AQUEL
torero tenía que haber conocido a Eduardo Dávila Miura.
Aquel torero al que alguien le preguntó por qué nunca
mataba la de Miura, y, molinete de arte, respondió:
-Mire usted, porque a mí
de los Miura me espanta hasta la cara de Don Eduardo...
Aquel torero tenía que
haber conocido la sonriente cara del nieto de Don
Eduardo. Que es la Casa Miura entroncada en Dávila; es
decir, con la gracia de Cádiz y de la casa de
Villafuente Bermeja. Sonrisa y simpatía. A mí, querida
Reyes, de vosotros los Miura, ¿qué quieres que te diga?,
me gusta hasta la sonrisa de tu hijo Eduardo, torero de
Sevilla, que esta tarde, en la plaza del Arenal, dice
algo tan nuestro como:
-Ea, señores, pues ya
estoy yo en mi casa...
Ni corte de coleta, ni
puñadito de albero para el catavino de una vitrina,
junto a una oreja de plata. Despedida recia, con su
mijita de tristeza. A los que se despiden en México les
tocan «La golondrina». Lástima que estemos ya tan
metidos en el otoño y que los pájaros más toreros se
hayan ido, porque esta tarde a Eduardo Dávila Miura lo
tendría que despedir la que él considera como la mejor
música de Sevilla: la música torera de los vencejos del
Arenal.
Eduardo Dávila Miura,
torero de Sevilla. De una veta muy poco apreciada en el
toreo de Sevilla, la del valor y la técnica. La que toma
la alternativa con 40 de fiebre. Tan sevillana como la
otra tópica, en nuestros eternos duales. Hablamos del
toreo de Sevilla y pensamos automáticamente en la
estirpe que arranca con Juan Belmonte, sigue con
Chicuelo, continúa en Pepe Luis y llega a Curro. Es una
parte del toreo de Sevilla. Nos olvidamos de la otra, la
del valor, los terrenos y las distancias, la del antiguo
toreo de piernas. Tan toreo de Sevilla como el pregonado
de arte. Esos toreros de Sevilla que vienen de la otra
orilla de la Tauromaquia que muchos olvidan. Los que no
vienen de Juan, sino de José. Dávila Miura viene de José
hasta por lo macareno. En la línea de Varelito, de
Antonio Fuentes, de Reverte, de Bombita, de Jaime Ostos,
del Diego Puerta de «Escobero» de Miura, porque a Diego
Valor no le daba miedo ni la cara de Don Eduardo.

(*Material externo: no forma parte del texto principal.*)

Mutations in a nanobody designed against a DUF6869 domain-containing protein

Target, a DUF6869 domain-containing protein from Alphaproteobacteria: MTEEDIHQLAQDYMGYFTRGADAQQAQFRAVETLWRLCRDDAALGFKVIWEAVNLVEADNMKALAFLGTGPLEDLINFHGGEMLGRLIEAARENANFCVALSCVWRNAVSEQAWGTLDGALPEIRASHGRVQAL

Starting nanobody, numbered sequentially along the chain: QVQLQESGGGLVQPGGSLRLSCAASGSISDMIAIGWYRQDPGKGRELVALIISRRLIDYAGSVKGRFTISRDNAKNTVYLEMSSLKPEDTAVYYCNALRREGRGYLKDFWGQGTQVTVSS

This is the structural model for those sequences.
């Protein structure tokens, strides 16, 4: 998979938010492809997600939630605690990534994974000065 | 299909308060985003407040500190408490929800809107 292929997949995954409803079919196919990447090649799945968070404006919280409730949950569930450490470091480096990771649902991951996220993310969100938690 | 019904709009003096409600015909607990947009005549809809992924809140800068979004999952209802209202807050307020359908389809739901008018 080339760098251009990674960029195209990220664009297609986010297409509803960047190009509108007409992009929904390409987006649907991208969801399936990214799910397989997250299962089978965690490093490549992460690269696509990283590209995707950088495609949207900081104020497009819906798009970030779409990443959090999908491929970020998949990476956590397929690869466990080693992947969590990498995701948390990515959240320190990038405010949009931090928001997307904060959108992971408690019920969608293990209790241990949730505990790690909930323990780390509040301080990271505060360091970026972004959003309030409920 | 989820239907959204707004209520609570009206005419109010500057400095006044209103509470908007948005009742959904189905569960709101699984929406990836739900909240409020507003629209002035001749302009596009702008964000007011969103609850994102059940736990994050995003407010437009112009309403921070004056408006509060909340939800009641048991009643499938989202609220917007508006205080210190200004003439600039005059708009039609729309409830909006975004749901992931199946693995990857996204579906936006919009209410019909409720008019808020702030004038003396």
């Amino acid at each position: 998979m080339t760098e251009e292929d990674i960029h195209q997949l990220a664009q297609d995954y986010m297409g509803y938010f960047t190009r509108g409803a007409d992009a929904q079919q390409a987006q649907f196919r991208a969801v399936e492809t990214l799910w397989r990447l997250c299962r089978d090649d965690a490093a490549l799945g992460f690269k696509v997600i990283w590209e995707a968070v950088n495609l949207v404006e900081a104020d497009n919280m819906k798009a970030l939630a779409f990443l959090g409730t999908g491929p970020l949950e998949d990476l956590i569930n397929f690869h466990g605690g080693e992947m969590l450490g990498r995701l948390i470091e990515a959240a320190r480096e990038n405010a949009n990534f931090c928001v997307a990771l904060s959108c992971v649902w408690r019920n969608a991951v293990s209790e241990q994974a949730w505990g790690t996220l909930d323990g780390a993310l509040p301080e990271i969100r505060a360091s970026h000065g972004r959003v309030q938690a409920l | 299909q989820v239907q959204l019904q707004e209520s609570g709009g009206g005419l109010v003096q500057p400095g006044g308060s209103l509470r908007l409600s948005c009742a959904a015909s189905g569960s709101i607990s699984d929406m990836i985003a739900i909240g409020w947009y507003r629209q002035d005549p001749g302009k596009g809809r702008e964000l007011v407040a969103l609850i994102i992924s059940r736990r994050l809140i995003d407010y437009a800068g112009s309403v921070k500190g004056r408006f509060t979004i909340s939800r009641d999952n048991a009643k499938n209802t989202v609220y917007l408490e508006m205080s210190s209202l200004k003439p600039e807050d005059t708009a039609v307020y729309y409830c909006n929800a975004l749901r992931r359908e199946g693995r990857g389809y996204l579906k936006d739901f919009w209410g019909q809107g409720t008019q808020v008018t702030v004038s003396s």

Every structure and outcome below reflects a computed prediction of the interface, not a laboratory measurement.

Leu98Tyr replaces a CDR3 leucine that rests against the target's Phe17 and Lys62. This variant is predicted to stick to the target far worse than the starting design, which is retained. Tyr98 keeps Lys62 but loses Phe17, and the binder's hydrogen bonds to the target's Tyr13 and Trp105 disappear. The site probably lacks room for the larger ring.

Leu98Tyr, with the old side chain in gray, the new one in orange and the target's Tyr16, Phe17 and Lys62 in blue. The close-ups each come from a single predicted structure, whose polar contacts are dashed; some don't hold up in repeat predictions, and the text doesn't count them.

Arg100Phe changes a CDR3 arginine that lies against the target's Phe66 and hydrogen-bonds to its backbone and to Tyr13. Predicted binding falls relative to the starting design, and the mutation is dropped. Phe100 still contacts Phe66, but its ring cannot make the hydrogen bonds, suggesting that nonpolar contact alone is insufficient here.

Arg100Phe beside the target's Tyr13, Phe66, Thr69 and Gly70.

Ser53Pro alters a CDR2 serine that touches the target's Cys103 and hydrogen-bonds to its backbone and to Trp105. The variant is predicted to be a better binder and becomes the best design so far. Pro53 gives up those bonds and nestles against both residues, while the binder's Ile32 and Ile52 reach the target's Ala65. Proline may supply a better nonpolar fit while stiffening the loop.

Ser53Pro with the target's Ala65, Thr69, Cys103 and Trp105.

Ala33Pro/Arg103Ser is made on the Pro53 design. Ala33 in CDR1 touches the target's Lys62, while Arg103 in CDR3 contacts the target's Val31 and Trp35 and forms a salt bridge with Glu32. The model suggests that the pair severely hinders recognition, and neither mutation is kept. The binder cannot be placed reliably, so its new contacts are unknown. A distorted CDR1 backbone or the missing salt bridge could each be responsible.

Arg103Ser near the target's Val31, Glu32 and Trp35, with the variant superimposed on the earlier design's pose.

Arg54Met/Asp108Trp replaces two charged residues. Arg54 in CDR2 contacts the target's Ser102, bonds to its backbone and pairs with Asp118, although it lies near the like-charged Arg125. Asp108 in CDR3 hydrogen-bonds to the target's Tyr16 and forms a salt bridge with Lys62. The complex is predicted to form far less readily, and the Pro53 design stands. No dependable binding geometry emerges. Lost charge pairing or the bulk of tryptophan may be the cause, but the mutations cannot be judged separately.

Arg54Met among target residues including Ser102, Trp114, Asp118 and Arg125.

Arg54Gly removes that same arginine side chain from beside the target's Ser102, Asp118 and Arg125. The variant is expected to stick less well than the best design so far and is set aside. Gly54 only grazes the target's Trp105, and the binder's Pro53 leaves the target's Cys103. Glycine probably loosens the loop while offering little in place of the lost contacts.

Figuras que llenaban la plaza de la Muy Cobarde Ciudad,
deslumbrada ante lo que aquí tanto escasea: el valor.
Toreros a los que, como al Espartero de la copla, le
tenían miedo hasta los toritos de Miura.
Siempre me gustó Eduardo
Dávila porque cuando toreaba en Sevilla la plaza olía a
campo. A Zahariche. Allí se hizo torero, en casa de su
abuelo. Y ese aroma recio de tienta y hombría es el que
nos han traído durante muchos años su capote y su muleta
de campo abierto. Compás despatarrado de viento solano
de la Vega. Fajándose. Eduardo es como un aficionado
práctico que hubiera pasado el Rubicón que otros no
cruzaron e hizo los votos perpetuos con el traje de
luces. Hondura de la verdad en su toreo. Tres veces rozó
los cerrojos de la Puerta del Príncipe que me ha dicho
Rascarrabia, el duende macareno de la muralla, que este
torero de terciopelo verde de centuria y mariquillas va
a abrir por fin esta tarde. Torero de Sevilla, ay, qué
tierra, más valorado en Pamplona o en Bilbao que en los
versos que citaba Santiago Montoto: «Fuiste madre para
otros/y madrastra para mí». Un artista tan cosido a
cornadas como la geografía quirúrgica de la orilla
valerosa y recia del toreo de Sevilla que trazó la
anatomía de Diego Puerta.
Se va esta tarde Eduardo
Dávila Miura, pero en la plaza nos quedará siempre su
música. La música de un toreo jondo de vencejos del
Arenal. La música macarena del pasodoble que le escribió
Abel Moreno y que ahí quedó, como un zanco del palio en
la basílica el Viernes a mediodía, como una saeta de
pañuelos blancos de Manuel Torre a la Esperanza en el
balcón de los Miura en La Encarnación que fuera
recordada por el clarín del Brigada Rafael.